Я упомянул сегодня нравственного, высоконравственного философа Юрия Николаевича Давыдова, который возмущается слыша что Бог умер и сердито отмахивается от абсурда такого предположения. Одинокий диаметрально противоположен такому высоконравственному философу. Но полюса, чтобы быть противоположными, должны находиться в одном измерении, в чем им стоять друг против друга. Раздражен одинокий будет по противоположному поводу, но так же нетерпеливо. Ему отвратительно слышать что отец возможно не умер. Раздражение понятно; этой возможностью подсекается весь одинокий. Рождение одинокого было такое: он стоит на смерти отца, вырос, соткался из нее когда подал ту записочку лектору; просветитель, пророк, апостол безотцовства, он несет свою смертельную правду и срежет ею любого. Возвращение отца сразу одинокого отменит.

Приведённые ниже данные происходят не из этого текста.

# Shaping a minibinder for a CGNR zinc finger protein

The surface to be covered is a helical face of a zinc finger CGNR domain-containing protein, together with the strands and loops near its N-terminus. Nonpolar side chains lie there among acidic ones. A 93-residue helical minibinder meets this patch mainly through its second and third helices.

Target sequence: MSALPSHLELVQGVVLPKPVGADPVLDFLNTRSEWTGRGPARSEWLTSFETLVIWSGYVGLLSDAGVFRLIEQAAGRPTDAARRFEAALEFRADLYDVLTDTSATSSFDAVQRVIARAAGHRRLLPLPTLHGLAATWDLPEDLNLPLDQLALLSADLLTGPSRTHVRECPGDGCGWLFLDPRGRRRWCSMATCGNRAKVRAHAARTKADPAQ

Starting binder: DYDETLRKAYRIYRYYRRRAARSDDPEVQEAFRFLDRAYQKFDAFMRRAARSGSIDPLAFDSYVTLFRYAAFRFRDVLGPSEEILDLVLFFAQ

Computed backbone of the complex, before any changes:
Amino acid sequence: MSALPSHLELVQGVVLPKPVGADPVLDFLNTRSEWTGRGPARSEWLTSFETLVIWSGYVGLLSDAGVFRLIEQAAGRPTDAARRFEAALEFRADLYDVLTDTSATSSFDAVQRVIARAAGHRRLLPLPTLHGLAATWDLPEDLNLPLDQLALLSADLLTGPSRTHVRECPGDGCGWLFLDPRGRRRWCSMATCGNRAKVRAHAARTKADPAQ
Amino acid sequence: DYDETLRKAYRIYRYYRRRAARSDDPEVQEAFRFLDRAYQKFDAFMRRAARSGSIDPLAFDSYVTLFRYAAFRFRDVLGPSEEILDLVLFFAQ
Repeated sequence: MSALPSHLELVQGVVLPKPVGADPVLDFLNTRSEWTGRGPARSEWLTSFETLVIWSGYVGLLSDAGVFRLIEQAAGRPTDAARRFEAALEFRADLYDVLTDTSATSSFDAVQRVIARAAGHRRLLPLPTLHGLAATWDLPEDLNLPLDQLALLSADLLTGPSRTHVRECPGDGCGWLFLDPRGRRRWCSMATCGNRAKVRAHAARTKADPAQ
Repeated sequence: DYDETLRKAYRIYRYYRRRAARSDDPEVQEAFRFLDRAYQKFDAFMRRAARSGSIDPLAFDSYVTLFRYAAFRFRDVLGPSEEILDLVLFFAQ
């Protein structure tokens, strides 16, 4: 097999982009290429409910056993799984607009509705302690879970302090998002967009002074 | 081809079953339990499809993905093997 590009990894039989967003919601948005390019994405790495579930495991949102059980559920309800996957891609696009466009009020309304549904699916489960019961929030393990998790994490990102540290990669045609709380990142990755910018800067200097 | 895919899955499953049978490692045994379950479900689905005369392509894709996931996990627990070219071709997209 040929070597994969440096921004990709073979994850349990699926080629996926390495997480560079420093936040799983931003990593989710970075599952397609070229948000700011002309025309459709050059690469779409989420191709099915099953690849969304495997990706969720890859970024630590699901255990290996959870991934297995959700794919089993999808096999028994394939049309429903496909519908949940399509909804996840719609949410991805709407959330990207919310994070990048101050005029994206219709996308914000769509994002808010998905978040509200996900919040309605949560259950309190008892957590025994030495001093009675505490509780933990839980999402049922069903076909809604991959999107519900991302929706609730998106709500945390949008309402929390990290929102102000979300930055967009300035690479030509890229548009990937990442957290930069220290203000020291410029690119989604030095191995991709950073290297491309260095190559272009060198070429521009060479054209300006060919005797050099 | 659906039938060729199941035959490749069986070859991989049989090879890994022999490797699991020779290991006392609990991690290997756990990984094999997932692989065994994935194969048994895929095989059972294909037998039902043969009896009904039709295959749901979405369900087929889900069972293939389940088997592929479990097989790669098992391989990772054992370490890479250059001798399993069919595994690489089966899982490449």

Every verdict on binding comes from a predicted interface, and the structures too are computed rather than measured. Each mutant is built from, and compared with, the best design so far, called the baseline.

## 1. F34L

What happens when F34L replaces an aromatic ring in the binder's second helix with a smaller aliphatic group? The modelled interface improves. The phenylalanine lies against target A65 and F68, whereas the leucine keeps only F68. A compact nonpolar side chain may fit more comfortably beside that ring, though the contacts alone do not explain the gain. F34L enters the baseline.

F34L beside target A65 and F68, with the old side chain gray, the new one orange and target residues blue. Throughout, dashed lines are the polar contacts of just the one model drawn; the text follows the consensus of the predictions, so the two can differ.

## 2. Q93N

Остережемся подвертываться под хлесткую руку одинокого, в полной мере впитаем его правду. Я так много о нем говорю потому, что за ним стоит наше безотцовство, о котором несколько раз я раздумывал думать и каждый раз срывался: оно слишком большой медведь и слишком прочно сидит в своей берлоге; слишком страшно его оттуда выгонять или выманивать. Не будем попадаться зря под горячую руку, не станем сразу говорить такое, за что нам не очень поздоровится. Одинокой уже очень широко, на тысячах страниц размахнулся благодаря смерти Отца, и его размах сейчас, с приватизацией культуры, будет на той же почве всё сильнее. Одиноких скоро окажется много [4] . Множество одиноких включит, а может быть уже включает почти всех, пусть с той определенностью еще не осмысливших, но чующих смерть Отца и даруемую этой смертью волю — тем более на просторе, где смерть Отца уже официально объявлена. Статус одинокого при этом остается прежним и странным образом ничуть не пострадает оттого, что к нему приобщится громадное большинство.
4
Рядом с Галковским уже встает Курицын. За ним поднимается пока еще безымянный варвар, тоже совершенно одинокий, тоже непомерно талантливый, тоже жадный до наследства, тоже ироничный к идеалам.